Несмотря на то, что подземный Париж был уже настолько закончен, что мог вместить все население надземного, землекопные работы в нем продолжались. Часть трудовой армии была демобилизована, но около сотни тысяч человек были удержаны на работе: надо было рыть туннели до ближайших населенных мест, прокладывать по ним рельсовые пути, налаживать телеграфное и телефонное сообщение.
Работы велись одновременно в разных направлениях: на Версаль, Фонтенебло, Блуа, Мо, Шартр.
Первый город, до которого докопались парижане, был Версаль.
Это произошло 24 августа около полудня. Рабочие, находившиеся при землекопных машинах, вдруг услыхали какой-то странный шум, который исходил из возвышавшейся перед ними толщи земли. Они жадно стали прислушиваться.
– Там люди! Слышны голоса! – раздались возбужденные, радостные крики.
– Мы докопались до версальцев!
Весть эта с быстротой молнии разнеслась по всему подземному Парижу. Тысячи людей бежали «в Версаль», как говорили в толпе.
– Слыхали? Путь в Версаль свободен! – кричали на бегу парижане.
Трамваи и аэробусы брались с бою. Они были до того переполнены, что многим приходилось пробираться пешком, хотя от центра Парижа до того места, откуда услышан был шум, было добрых пятнадцать километров.
Пока толпа туда добралась, последний слой земли, отделявший парижан от версальцев, уже был прорыт, и они тысячами хлынули в образовавшийся проход. Обе стороны выражали бурную радость, обменивались рукопожатиями и приветственными возгласами. Женщины целовались и плакали от умиления, как если бы близкие им люди вдруг вышли из могил на свет Божий.
Расспросам конца не было.
Версальцы сообщили, что они, с своей стороны, прокопались уже с юга до Шартра и с севера до Бове.

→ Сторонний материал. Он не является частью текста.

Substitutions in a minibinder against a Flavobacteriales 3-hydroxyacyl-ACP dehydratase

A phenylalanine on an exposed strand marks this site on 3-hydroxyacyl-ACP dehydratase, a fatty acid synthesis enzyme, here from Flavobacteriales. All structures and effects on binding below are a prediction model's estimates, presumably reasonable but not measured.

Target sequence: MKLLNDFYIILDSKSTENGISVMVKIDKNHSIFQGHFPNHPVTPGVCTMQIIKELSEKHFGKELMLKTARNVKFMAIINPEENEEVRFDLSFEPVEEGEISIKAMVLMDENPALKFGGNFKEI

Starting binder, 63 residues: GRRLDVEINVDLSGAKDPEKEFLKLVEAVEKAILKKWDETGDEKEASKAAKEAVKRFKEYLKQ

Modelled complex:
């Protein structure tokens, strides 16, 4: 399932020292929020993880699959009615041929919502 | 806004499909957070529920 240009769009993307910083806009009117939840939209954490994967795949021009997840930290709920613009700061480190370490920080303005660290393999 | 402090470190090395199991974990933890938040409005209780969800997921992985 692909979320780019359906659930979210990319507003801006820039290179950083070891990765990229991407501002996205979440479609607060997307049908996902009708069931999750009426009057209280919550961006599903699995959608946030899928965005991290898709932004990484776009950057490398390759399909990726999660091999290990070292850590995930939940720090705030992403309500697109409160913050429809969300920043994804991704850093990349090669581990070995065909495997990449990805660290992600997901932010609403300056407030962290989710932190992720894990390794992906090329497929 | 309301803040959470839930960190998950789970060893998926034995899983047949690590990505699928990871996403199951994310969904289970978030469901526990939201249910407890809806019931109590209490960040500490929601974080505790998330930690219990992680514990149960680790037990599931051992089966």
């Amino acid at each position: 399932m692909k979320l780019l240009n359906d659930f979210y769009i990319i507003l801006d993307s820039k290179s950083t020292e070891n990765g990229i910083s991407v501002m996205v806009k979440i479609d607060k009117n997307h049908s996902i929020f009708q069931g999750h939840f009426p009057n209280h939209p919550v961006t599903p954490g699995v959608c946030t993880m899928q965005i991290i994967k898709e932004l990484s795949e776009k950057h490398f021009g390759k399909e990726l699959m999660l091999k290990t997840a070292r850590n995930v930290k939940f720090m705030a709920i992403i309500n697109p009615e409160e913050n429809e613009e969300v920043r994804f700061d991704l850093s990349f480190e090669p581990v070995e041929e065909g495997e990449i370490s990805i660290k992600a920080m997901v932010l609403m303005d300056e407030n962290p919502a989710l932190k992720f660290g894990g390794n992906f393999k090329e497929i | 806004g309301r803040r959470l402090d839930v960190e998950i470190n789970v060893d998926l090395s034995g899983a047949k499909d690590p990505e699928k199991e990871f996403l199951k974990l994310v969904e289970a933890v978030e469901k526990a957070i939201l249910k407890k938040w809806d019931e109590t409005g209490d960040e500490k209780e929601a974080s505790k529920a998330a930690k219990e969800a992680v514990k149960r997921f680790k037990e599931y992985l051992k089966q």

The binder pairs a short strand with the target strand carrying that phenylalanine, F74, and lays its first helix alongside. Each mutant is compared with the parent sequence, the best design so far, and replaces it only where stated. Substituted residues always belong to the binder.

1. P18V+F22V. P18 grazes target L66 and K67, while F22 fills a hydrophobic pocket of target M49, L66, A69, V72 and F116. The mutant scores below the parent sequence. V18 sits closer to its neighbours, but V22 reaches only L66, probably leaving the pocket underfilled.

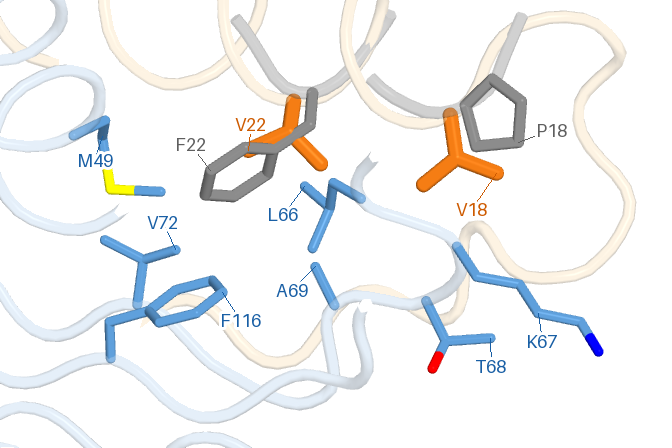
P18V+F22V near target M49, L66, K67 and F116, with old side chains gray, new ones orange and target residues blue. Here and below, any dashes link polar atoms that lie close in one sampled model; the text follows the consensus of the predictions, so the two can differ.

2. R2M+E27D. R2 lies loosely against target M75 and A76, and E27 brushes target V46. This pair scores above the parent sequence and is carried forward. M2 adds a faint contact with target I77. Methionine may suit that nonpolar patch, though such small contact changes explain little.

– Ура! – кричали в ответ парижане. – Теперь мы сможем разгуливать под землей по целой провинции.
– Еще через какой-нибудь месяц можно будет ездить, не поднимаясь наверх, в Гавр, Марсель, Нанси, куда угодно.
Вечером, во дворце правительственных учреждений, был устроен торжественный прием представителей версальского населения.
Стефен, радостный, сияющий, горячо жал им руки и обратился к ним с приветственной речью.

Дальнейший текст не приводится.